SumInfo

Séance du 4 juin 2026

M. Fontecilla
8%
Mme Maccarone
7%
Mme Gentilcore
7%
Mme Garceau
7%
M. Tanguay
6%

Résumé & points clés

11 cartes

Résumé de la séance

La séance de l'Assemblée nationale du Québec du 3 juin 2026, présidée par la vice-présidente, a débuté par des déclarations de députés soulignant des anniversaires d'organismes et des hommages. Le projet de loi n° 8, encadrant la langue d'enseignement en formation professionnelle et aux adultes, a été présenté. La période de questions a été dominée par les critiques de l'opposition sur la perte de 130 000 emplois à temps plein sous la CAQ, le recul de la productivité, la dette de la SAAQ, la position ambigüe du gouvernement sur les énergies fossiles, le déclin du français et le refus de prolonger le moratoire sur les évictions. Le gouvernement a défendu son bilan en évoquant le contexte tarifaire et ses actions. Des motions sans préavis ont été adoptées, notamment sur la loi 79 (enfants autochtones disparus), la Semaine des personnes handicapées et le personnel politique. Les crédits budgétaires 2026-2027 ont été adoptés. En soirée, les principes de plusieurs projets de loi ont été adoptés : le projet de loi n° 3 sur la carte électorale (adopté avec l'appui transpartisan), le projet de loi n° 4 (loi Gabie Renaud) sur la protection des partenaires intimes, le projet de loi n° 22 bonifiant les pouvoirs des municipalités, le projet de loi n° 24 contre l'usurpation d'image, et le projet de loi n° 23 réformant la loi P-38 sur la santé mentale (adopté sur division).

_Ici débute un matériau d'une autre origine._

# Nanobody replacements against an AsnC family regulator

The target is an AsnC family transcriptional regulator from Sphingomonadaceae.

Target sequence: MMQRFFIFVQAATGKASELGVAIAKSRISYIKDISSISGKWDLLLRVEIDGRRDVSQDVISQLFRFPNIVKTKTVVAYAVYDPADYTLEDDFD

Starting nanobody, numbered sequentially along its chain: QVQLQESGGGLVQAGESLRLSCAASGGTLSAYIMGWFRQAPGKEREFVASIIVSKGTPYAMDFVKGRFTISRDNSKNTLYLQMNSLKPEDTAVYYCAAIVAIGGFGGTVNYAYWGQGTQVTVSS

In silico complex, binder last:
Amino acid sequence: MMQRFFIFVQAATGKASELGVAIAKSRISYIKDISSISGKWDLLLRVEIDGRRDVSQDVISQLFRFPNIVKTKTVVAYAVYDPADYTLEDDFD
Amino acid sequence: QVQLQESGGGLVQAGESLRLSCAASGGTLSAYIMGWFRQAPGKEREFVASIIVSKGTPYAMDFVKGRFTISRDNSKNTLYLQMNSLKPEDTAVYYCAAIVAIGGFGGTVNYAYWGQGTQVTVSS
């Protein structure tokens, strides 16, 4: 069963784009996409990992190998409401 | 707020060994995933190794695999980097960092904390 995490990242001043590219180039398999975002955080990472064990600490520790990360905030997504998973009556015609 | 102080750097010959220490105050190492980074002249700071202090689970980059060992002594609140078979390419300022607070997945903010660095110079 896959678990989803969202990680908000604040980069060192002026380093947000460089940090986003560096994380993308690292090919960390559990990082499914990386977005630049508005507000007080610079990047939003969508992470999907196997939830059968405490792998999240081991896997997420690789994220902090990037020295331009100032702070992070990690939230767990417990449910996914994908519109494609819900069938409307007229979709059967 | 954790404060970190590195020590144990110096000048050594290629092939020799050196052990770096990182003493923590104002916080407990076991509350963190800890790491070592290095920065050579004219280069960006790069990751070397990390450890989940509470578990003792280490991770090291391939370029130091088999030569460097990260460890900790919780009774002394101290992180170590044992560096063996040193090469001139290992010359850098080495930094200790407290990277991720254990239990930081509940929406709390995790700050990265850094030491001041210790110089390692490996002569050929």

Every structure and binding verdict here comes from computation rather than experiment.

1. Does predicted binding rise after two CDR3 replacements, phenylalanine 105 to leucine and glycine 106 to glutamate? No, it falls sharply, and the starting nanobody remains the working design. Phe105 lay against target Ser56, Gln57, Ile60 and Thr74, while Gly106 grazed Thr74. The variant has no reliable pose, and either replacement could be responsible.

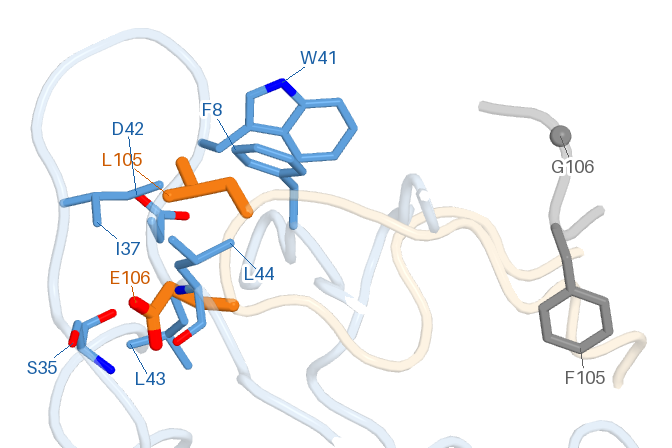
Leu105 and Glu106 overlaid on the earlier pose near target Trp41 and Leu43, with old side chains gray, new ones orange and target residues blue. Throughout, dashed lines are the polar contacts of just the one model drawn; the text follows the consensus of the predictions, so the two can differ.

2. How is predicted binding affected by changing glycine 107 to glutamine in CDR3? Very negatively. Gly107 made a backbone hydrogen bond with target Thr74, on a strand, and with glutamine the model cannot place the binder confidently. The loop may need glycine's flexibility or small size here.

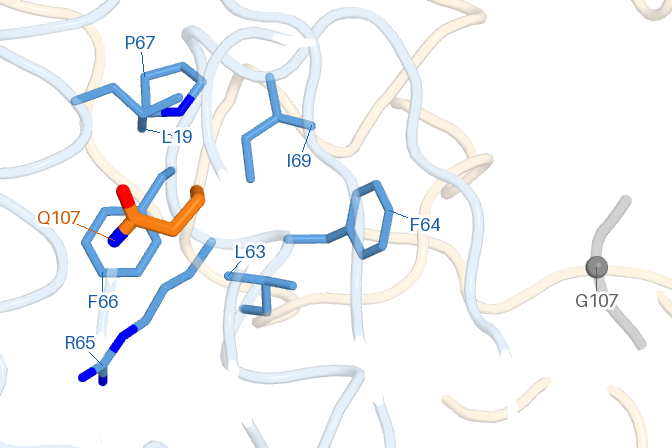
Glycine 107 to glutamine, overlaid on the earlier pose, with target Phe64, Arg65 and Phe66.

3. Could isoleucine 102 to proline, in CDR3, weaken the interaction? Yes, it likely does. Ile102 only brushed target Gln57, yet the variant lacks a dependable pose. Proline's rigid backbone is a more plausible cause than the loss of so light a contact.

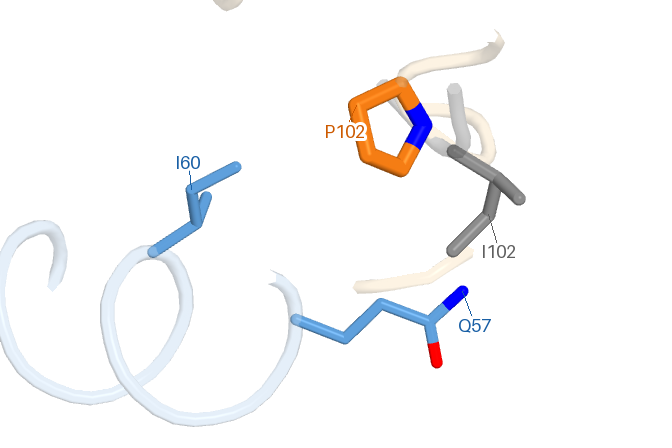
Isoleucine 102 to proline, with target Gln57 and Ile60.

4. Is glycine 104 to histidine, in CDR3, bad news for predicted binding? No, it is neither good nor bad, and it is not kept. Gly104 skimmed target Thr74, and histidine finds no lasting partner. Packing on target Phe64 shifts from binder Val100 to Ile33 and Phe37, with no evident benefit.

Projet de loi n° 3 — Loi visant à assurer la représentation effective des électeurs

Le débat sur le projet de loi n° 3, visant à assurer la représentation effective des électeurs, a été marqué par un large consensus transpartisan. Les députés de la CAQ, du PLQ, de QS et du PQ ont souligné la nécessité de préserver les circonscriptions de la Gaspésie et de l'île de Montréal, menacées de disparition par la dernière révision de la carte électorale. Pour y remédier, le projet de loi porte le nombre total de circonscriptions à 127, en maintenant 12 circonscriptions de l'ancienne carte (4 en Gaspésie–Bas-Saint-Laurent, 8 à Montréal) et en entérinant le reste de la nouvelle délimitation. Il prévoit aussi la création d'un comité indépendant chargé de moderniser les critères de délimitation. En opposition, le député de Saint-Jérôme et la députée de Rimouski ont critiqué l'ingérence des parlementaires dans un processus qui devrait relever de la Commission de la représentation électorale, invoquant l'État de droit et le manque de consultations. Le principe du projet de loi a été adopté sur division.

Reprise du débat sur la motion de la première ministre proposant que l'Assemblée approuve la politique générale du gouvernement et sur les motions formulant un grief

Dans ce débat parlementaire, les députés d'opposition critiquent sévèrement le gouvernement caquiste pour sa gestion financière, qualifiée de dépensière et inefficace, avec un déficit record, une décote de crédit et des gaspillages comme Northvolt et SAAQclic. Ils dénoncent la détérioration des services publics, notamment en santé, éducation et violence conjugale, et l'absence de résultats concrets après huit ans au pouvoir. La nouvelle première ministre est perçue comme poursuivant les mêmes politiques. Des motions de grief sont déposées par le Parti libéral (gestion et services), le Parti québécois (économie interventionniste) et le député des Îles-de-la-Madeleine (urgences). Le PLQ se positionne comme alternative avec Charles Milliard, promettant rigueur et services, tandis que le PQ propose une réduction des subventions et une baisse d'impôt pour les PME. Les votes sur les motions sont reportés.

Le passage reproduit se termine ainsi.